Essentially (and simplified a whole, whole bunch) this is how the original machine learning classifiers worked. You would collect a bunch of data points, plot them, and find where the partitions between the points were.
So What Dude
The evolution in the past few years has been from these “hand rolled” space partitioning functions, to neural nets that learn how to solve problems themselves. Meaning, they are not specifically programmed like the examples above. If I gave a tiny neural net that table of data, I could train it to solve that problem, without writing any code (aside from the building and training the network).
Now while it would be ridiculously overkill to make that add()
function into a neural net, if you go up a few abstractions, what is stopping one from making an entire module / application as a neural net?
The example I am kicking around is, let’s say you had a process that needed to transform XML into JSON. Currently, you’d probably just code it (or ask Chat Jippity to generate the code for you). You could instead, in theory, collect a bunch of XML input and JSON output and train a network to do that task. It would transform the data, and there would be “no code” there. You could even have an LLM generate training data for the function. So to use it would be:
to_json(xml) -> [nerual net] -> json
From a software point of view, it would just be a function. A function backed by a model.
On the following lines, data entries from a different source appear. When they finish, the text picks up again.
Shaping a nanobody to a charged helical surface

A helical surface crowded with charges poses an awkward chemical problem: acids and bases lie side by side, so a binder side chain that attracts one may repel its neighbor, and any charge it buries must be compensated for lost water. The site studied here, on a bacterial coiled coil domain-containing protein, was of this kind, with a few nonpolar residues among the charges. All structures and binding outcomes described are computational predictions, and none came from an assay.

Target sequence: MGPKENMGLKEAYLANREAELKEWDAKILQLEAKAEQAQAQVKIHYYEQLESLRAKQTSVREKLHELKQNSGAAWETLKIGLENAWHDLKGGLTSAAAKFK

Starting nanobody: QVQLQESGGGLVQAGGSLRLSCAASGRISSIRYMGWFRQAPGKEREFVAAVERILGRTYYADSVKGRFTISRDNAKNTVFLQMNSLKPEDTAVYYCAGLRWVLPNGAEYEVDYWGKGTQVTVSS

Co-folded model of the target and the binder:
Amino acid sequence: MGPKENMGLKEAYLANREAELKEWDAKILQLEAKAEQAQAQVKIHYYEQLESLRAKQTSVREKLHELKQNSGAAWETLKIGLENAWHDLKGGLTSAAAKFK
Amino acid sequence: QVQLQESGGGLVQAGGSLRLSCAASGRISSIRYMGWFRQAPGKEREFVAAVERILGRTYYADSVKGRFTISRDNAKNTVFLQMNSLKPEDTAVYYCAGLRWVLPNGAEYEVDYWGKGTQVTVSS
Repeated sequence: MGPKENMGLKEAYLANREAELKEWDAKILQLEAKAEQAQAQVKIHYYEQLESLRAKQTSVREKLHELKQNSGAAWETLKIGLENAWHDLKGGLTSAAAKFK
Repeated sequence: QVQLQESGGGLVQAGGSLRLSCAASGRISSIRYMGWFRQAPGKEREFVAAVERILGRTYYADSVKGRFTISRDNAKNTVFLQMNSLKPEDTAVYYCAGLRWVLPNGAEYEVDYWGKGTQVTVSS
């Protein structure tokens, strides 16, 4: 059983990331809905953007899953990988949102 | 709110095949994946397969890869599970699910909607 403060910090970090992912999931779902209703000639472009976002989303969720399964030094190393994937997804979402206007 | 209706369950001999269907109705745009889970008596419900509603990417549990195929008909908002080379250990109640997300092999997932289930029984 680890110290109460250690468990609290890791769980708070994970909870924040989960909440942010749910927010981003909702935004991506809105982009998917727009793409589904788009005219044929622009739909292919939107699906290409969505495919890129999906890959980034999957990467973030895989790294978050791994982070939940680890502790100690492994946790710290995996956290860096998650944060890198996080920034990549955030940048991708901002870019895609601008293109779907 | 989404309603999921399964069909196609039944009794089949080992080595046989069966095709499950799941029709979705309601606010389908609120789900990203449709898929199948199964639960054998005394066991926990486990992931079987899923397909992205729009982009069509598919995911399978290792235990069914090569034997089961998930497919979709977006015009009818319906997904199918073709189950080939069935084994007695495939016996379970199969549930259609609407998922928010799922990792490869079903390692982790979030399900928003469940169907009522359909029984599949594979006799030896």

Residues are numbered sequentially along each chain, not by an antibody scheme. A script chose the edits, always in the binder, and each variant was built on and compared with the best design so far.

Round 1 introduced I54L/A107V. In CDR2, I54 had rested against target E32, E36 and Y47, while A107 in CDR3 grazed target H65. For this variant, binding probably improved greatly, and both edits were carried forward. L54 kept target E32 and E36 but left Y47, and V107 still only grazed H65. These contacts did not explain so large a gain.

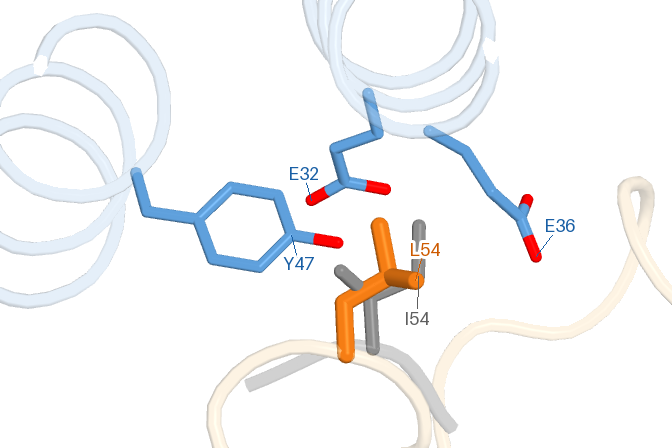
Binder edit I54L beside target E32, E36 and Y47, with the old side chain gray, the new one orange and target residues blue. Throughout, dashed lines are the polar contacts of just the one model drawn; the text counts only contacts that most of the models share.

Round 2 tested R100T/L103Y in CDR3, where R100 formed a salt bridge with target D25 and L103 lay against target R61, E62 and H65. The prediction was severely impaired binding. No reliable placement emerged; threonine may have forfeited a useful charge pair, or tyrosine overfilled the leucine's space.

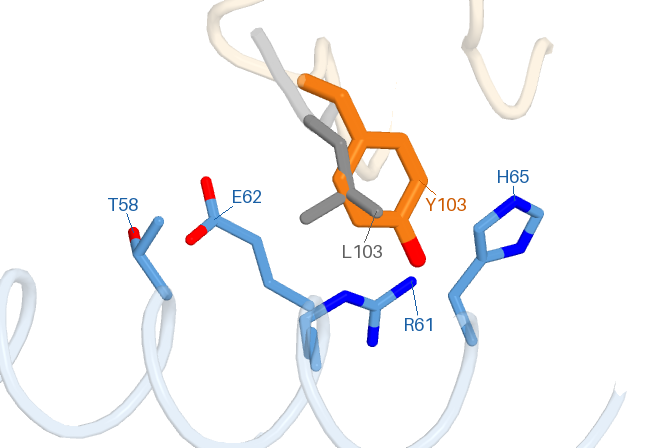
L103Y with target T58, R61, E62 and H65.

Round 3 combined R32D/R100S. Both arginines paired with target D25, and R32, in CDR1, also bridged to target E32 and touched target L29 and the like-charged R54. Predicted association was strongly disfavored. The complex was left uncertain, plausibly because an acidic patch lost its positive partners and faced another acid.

If you put enough of these tiny models together, and then had a neural net on top of that (or some kind of specialised ensemble), you would have a true no-code application. And to “fix a bug”, you would just feed it examples.
This is when software engineers will not be needed and when things will get really crazy. When LLMs (or something like them), create custom neural nets that solve specific problems.
Conclusion
If only a fun scifi story at the moment, I think this concept is interesting. With my limited knowledge it seems like it is not only possible, I think this is where things are heading. That is, if you believe that AI will be building software in the future, it seems a bit silly to think it would do that by writing python. At some point, it’ll probably just spit out op codes that go directly to the processor - but that is another post.
By the way, don’t get too nervous about finding work in the meantime. There are still Cobol programmers. I know people who never quite got the hang of object oriented programming who are still in the industry.
Times are tough right now to be sure, but they are tough for everyone in every industry. AI is probably not your obstacle, if you learn how it works it is more than likely the way… for a while.